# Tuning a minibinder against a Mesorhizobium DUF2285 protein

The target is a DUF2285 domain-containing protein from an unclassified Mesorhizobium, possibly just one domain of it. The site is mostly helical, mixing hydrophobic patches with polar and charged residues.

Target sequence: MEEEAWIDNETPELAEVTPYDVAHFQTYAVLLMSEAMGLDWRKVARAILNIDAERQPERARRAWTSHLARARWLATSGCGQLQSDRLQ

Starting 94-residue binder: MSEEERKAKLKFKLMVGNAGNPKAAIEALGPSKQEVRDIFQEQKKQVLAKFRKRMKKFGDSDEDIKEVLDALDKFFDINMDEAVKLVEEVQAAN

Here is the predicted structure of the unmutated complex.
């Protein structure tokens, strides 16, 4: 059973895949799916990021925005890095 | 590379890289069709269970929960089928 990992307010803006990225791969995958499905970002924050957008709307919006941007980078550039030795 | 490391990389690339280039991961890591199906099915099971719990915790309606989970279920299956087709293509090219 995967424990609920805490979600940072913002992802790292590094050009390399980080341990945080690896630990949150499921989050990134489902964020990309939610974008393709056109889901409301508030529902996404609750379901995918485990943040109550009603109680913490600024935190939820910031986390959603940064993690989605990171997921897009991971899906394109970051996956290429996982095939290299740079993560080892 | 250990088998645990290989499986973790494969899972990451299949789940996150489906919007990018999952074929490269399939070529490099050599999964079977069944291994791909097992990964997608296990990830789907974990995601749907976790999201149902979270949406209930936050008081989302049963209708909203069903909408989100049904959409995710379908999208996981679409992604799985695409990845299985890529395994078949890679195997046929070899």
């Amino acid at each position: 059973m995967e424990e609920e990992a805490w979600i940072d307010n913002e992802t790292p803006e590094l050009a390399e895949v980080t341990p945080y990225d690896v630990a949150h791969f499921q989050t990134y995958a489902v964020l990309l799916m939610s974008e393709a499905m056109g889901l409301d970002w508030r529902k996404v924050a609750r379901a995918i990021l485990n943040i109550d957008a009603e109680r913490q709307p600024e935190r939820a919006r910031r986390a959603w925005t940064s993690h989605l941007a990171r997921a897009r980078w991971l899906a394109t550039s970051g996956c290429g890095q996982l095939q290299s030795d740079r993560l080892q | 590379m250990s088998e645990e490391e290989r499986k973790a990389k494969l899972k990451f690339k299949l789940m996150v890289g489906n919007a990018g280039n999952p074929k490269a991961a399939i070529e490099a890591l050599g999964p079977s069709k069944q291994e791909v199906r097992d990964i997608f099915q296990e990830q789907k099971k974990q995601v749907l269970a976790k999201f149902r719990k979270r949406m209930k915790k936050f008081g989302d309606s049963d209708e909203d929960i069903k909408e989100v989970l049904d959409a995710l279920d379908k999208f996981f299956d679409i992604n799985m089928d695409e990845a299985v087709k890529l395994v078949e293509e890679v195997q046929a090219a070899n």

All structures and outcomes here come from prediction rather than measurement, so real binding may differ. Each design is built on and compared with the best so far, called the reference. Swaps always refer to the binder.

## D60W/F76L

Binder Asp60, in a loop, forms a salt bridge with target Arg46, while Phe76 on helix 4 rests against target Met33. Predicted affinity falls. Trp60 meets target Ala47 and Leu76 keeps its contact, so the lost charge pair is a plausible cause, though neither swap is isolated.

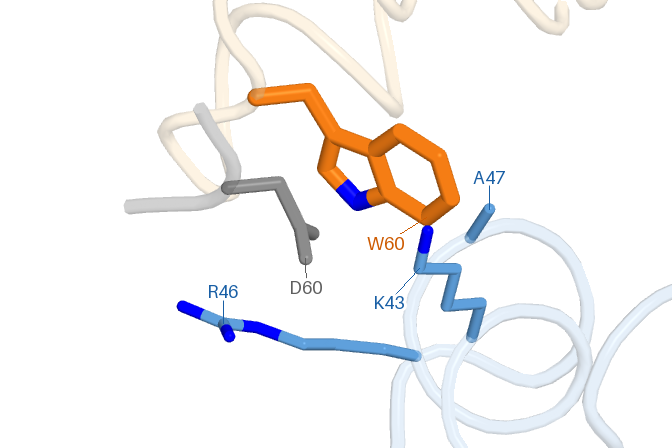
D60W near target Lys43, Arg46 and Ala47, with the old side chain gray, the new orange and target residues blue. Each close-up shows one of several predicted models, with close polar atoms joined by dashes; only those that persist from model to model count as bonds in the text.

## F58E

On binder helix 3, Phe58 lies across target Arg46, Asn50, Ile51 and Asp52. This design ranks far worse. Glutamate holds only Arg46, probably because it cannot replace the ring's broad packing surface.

::::

> Aim of the task
Pull every line containing the word "against" out of the entries above.

> Task result
# Tuning a minibinder against a Mesorhizobium DUF2285 protein
Binder Asp60, in a loop, forms a salt bridge with target Arg46, while Phe76 on helix 4 rests against target Met33. Predicted affinity falls. Trp60 meets target Ala47 and Leu76 keeps its contact, so the lost charge pair is a plausible cause, though neither swap is isolated.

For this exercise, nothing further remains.